Utopía, 1994, serie de amor y violencia. Oscar Bony © The Estate of Oscar Bony
En el verano de 2011, Luis Ameghino Escobar tenía 36 años. A los diecinueve había elegido la misma carrera que su padre, quien había sido juez. Para entonces era prosecretario en la Cámara Federal de Casación Penal, el tribunal penal de mayor jerarquía del país, el que revisa procesamientos, condenas, absoluciones, encarcelamientos, el último escalón antes del vértice de la pirámide. “Casación” está integrada por doce jueces divididos en cuatro salas -Sala I, Sala II, etcétera. En las semanas anteriores al 26 de enero de aquel año, Ameghino Escobar participaba de una negociación telefónica entre varias partes. Como trabajaba en la oficina de sorteos, que asigna a qué jueces les toca cada causa que llega a la Cámara, los otros nudos de la trama lo llamaban “el señor de las teclas”.
Ángel Stafforini tenía 65 años, hacía veintiséis que trabajaba como contador en la Unión Ferroviaria (UF), el sindicato de los trabajadores de trenes, y desde 2007 era vicepresidente de Belgrano Cargas S.A, una empresa del sindicato.

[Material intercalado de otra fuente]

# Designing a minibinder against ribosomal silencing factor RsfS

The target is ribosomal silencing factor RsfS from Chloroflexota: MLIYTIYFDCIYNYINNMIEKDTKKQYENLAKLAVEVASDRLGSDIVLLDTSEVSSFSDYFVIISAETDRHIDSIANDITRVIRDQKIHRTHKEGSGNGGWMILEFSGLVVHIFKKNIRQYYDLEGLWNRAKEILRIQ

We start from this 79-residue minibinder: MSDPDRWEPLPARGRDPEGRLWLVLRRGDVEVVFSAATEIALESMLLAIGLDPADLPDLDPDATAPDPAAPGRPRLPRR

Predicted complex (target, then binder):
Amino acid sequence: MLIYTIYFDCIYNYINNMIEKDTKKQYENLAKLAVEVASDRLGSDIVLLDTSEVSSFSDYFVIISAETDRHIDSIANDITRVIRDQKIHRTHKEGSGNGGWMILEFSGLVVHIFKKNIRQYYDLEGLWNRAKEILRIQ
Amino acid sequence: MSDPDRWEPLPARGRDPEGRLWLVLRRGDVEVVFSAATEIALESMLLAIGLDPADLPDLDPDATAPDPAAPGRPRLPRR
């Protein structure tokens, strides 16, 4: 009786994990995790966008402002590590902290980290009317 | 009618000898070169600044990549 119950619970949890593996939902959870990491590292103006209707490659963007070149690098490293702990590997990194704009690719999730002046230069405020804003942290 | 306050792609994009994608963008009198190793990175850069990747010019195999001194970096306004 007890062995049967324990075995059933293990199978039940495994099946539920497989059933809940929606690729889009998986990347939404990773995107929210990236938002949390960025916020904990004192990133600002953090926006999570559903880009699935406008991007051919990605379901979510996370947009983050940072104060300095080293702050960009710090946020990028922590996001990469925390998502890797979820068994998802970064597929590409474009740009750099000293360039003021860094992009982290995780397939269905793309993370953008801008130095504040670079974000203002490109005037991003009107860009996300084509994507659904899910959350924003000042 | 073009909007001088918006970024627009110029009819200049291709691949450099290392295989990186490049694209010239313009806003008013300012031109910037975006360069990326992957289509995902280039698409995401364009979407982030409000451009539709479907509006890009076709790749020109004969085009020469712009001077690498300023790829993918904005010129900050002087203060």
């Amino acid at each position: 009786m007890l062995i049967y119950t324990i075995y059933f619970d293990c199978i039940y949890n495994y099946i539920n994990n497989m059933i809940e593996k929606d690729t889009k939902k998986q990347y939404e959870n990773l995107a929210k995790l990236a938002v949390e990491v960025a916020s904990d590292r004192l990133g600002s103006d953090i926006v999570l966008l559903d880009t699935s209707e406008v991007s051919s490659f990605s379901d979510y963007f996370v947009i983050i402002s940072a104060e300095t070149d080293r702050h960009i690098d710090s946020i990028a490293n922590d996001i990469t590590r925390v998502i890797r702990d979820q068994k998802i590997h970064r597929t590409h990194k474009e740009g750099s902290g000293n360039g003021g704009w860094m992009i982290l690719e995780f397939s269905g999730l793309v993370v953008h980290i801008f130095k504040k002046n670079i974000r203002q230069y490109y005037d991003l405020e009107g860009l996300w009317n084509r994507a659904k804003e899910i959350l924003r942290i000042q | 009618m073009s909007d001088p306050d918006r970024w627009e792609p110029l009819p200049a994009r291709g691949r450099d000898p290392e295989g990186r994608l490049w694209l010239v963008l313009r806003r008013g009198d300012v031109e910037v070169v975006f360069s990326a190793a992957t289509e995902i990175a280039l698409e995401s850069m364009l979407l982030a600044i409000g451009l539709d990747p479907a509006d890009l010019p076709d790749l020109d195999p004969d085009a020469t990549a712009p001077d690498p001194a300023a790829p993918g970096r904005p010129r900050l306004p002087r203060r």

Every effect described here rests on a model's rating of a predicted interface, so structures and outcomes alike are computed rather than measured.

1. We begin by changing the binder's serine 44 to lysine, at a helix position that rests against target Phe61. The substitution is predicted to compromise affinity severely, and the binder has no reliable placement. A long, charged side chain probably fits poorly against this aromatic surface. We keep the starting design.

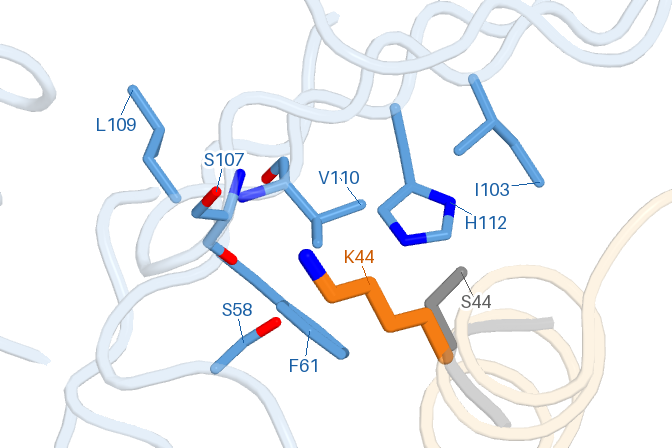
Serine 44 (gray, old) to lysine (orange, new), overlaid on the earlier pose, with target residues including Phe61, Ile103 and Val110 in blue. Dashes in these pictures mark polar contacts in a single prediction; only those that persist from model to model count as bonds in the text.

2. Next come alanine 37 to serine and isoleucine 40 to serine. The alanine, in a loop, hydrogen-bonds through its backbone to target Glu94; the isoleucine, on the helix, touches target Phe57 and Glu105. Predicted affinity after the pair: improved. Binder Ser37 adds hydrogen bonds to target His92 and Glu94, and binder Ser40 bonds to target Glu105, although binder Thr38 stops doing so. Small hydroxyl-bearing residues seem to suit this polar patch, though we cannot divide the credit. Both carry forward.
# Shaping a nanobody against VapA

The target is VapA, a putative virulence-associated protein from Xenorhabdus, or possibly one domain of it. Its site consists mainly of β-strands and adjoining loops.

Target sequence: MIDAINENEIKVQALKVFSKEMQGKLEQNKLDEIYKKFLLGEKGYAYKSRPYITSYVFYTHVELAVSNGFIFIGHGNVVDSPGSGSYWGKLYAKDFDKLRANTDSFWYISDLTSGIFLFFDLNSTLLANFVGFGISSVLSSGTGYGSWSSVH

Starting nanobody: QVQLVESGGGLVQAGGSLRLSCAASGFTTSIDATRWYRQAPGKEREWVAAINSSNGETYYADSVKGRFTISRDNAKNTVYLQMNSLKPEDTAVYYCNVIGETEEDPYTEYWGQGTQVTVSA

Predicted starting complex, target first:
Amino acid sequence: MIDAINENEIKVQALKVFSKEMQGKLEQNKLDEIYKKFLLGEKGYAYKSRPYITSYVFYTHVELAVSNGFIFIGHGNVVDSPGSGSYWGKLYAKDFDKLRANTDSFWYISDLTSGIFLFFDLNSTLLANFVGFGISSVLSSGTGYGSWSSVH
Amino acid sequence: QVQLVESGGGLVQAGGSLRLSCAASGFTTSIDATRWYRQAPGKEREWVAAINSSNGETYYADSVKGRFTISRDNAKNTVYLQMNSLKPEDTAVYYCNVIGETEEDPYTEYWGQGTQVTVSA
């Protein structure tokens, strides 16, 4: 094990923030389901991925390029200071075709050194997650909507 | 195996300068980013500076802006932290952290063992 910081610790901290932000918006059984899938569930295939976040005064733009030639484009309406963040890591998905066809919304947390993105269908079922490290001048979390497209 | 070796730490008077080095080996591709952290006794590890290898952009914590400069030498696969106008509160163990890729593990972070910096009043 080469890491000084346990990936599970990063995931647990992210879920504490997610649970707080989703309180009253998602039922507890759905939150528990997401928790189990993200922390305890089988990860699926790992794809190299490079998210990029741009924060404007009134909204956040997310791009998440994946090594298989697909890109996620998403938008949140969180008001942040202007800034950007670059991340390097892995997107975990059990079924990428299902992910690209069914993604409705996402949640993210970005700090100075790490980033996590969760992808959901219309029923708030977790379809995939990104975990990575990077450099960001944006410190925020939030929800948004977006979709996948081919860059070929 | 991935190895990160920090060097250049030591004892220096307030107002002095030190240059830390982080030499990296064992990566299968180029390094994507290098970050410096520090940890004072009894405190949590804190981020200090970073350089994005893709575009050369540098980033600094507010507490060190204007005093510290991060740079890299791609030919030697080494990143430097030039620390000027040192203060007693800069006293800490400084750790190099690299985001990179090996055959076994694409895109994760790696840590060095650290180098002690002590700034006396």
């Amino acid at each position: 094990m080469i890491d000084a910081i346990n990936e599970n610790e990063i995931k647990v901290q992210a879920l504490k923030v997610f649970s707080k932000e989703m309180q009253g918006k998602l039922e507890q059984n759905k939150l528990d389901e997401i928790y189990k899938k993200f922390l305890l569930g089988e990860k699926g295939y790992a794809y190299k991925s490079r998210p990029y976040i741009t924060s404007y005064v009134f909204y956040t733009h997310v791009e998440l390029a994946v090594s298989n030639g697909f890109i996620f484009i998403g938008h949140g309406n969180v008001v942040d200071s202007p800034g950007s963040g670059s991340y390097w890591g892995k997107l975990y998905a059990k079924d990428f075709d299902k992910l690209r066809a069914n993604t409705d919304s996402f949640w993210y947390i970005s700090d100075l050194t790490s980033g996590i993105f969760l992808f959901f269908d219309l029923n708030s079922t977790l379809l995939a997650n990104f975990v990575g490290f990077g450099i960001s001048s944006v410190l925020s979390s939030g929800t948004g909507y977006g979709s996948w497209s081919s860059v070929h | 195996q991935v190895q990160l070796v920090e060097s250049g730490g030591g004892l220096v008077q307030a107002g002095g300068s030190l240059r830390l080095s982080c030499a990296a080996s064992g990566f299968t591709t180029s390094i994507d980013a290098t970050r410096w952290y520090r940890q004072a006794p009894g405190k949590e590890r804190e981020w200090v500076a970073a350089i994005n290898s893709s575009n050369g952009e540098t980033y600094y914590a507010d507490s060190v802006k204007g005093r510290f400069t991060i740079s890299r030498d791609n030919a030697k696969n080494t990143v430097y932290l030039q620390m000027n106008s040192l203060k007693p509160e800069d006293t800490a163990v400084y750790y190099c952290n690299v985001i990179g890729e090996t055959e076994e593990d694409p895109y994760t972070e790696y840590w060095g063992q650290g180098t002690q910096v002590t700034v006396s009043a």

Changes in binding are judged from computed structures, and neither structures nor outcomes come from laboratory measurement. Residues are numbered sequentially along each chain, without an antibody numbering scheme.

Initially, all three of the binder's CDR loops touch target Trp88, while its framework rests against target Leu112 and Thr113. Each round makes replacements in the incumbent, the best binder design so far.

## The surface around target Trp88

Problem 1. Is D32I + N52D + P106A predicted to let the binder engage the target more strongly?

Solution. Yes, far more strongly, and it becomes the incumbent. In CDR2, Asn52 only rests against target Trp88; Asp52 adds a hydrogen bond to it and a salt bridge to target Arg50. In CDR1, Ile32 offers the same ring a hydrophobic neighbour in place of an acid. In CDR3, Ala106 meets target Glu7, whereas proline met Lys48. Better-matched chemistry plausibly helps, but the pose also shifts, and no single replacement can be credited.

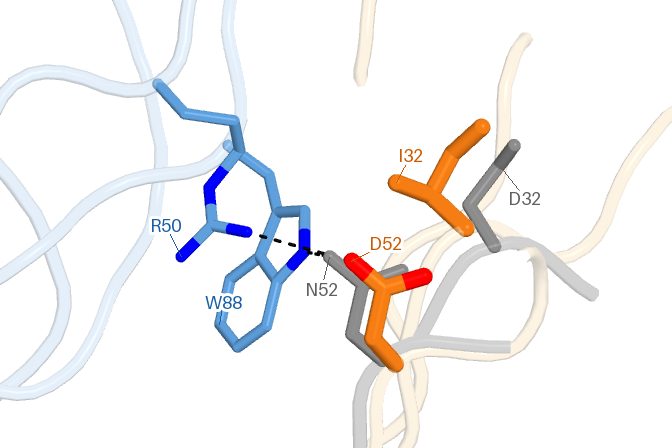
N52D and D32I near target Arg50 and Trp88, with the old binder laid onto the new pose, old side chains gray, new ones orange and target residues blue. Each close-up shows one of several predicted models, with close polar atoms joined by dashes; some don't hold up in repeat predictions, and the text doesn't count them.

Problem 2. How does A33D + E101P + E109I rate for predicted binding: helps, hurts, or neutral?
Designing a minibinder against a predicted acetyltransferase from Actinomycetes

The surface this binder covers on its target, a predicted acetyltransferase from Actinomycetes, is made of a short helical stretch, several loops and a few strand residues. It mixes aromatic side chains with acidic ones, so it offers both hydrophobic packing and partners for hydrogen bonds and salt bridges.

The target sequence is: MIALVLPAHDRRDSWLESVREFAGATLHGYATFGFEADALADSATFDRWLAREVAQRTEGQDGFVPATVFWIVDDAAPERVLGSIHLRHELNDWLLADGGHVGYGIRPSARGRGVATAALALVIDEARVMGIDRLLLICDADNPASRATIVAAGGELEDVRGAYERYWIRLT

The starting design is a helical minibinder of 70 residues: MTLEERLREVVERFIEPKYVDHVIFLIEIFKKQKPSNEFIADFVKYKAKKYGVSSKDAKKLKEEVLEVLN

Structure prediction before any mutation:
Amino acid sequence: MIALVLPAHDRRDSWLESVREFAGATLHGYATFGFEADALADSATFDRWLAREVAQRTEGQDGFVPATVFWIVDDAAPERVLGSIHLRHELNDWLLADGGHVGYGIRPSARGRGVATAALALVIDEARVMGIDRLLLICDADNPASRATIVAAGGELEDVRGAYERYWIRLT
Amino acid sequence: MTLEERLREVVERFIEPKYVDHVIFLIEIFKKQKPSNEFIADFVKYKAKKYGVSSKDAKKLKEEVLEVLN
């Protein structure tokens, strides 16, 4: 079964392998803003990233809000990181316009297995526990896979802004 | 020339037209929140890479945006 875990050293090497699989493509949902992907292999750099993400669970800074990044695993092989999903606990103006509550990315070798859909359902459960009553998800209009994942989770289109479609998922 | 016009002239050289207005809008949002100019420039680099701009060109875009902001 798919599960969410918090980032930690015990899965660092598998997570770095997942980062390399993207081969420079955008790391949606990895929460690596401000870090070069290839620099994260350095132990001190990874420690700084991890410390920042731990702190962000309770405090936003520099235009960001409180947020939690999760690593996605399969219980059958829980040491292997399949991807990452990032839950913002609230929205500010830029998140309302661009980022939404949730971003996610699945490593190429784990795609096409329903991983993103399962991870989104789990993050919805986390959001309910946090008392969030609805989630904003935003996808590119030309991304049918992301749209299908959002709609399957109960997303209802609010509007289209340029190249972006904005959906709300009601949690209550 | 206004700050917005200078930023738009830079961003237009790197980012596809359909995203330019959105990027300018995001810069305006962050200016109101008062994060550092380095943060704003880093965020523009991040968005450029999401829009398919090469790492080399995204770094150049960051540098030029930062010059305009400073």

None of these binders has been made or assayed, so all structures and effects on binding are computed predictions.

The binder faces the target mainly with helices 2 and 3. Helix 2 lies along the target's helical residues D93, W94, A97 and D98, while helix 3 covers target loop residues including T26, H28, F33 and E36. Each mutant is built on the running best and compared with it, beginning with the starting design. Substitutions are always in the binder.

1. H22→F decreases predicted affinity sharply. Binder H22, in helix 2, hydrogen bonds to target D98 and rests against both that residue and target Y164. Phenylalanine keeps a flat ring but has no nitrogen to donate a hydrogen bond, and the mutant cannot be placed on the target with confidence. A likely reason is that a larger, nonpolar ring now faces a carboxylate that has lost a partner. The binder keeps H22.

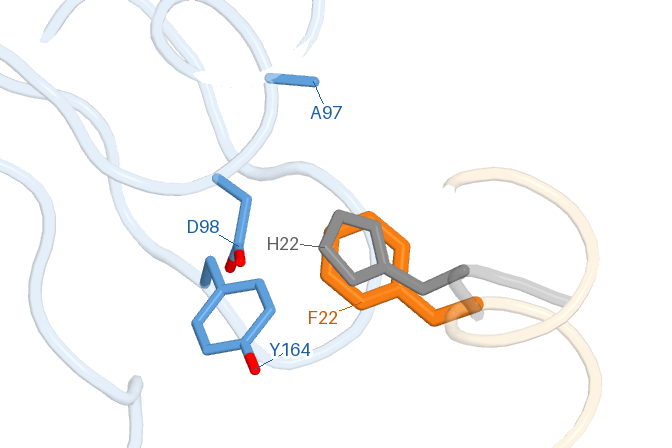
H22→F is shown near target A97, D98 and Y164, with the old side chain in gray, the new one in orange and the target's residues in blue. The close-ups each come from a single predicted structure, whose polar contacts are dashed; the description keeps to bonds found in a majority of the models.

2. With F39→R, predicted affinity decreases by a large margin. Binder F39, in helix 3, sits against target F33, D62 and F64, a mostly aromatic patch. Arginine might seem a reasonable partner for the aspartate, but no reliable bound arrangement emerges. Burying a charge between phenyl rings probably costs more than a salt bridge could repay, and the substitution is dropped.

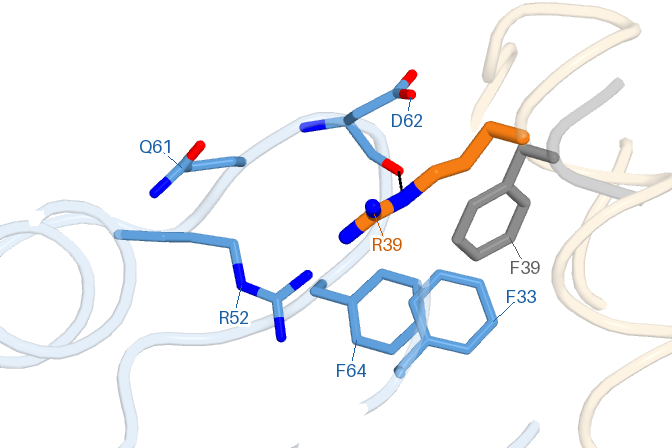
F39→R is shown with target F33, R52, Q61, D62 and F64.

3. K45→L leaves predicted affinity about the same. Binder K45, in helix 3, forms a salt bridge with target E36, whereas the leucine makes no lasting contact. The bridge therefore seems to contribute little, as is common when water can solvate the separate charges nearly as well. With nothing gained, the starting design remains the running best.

La UF estaba en problemas: el 20 de octubre de 2010, durante una marcha, por orden de José Pedraza, su secretario general, un grupo atacó a balazos a trabajadores tercerizados y asesinó a Mariano Ferreyra, militante del Partido Obrero. La Policía Federal había colaborado despejando la zona. Una semana después del crimen, había muerto el expresidente Néstor Kirchner. Desde fines de noviembre, había siete procesados como presuntos autores y se acercaba el momento en el que Casación tendría que intervenir. En el río revuelto, algunos pensaban que podían pescar. El 1 de febrero de 2011, Stafforini sacó 50.000 dólares de una caja de seguridad del Banco Galicia, en cinco fajos de cien billetes de cien, los metió en un sobre que decía “Octavio” y los llevó a una oficina en la calle Viamonte al 1400, a la vuelta de Tribunales.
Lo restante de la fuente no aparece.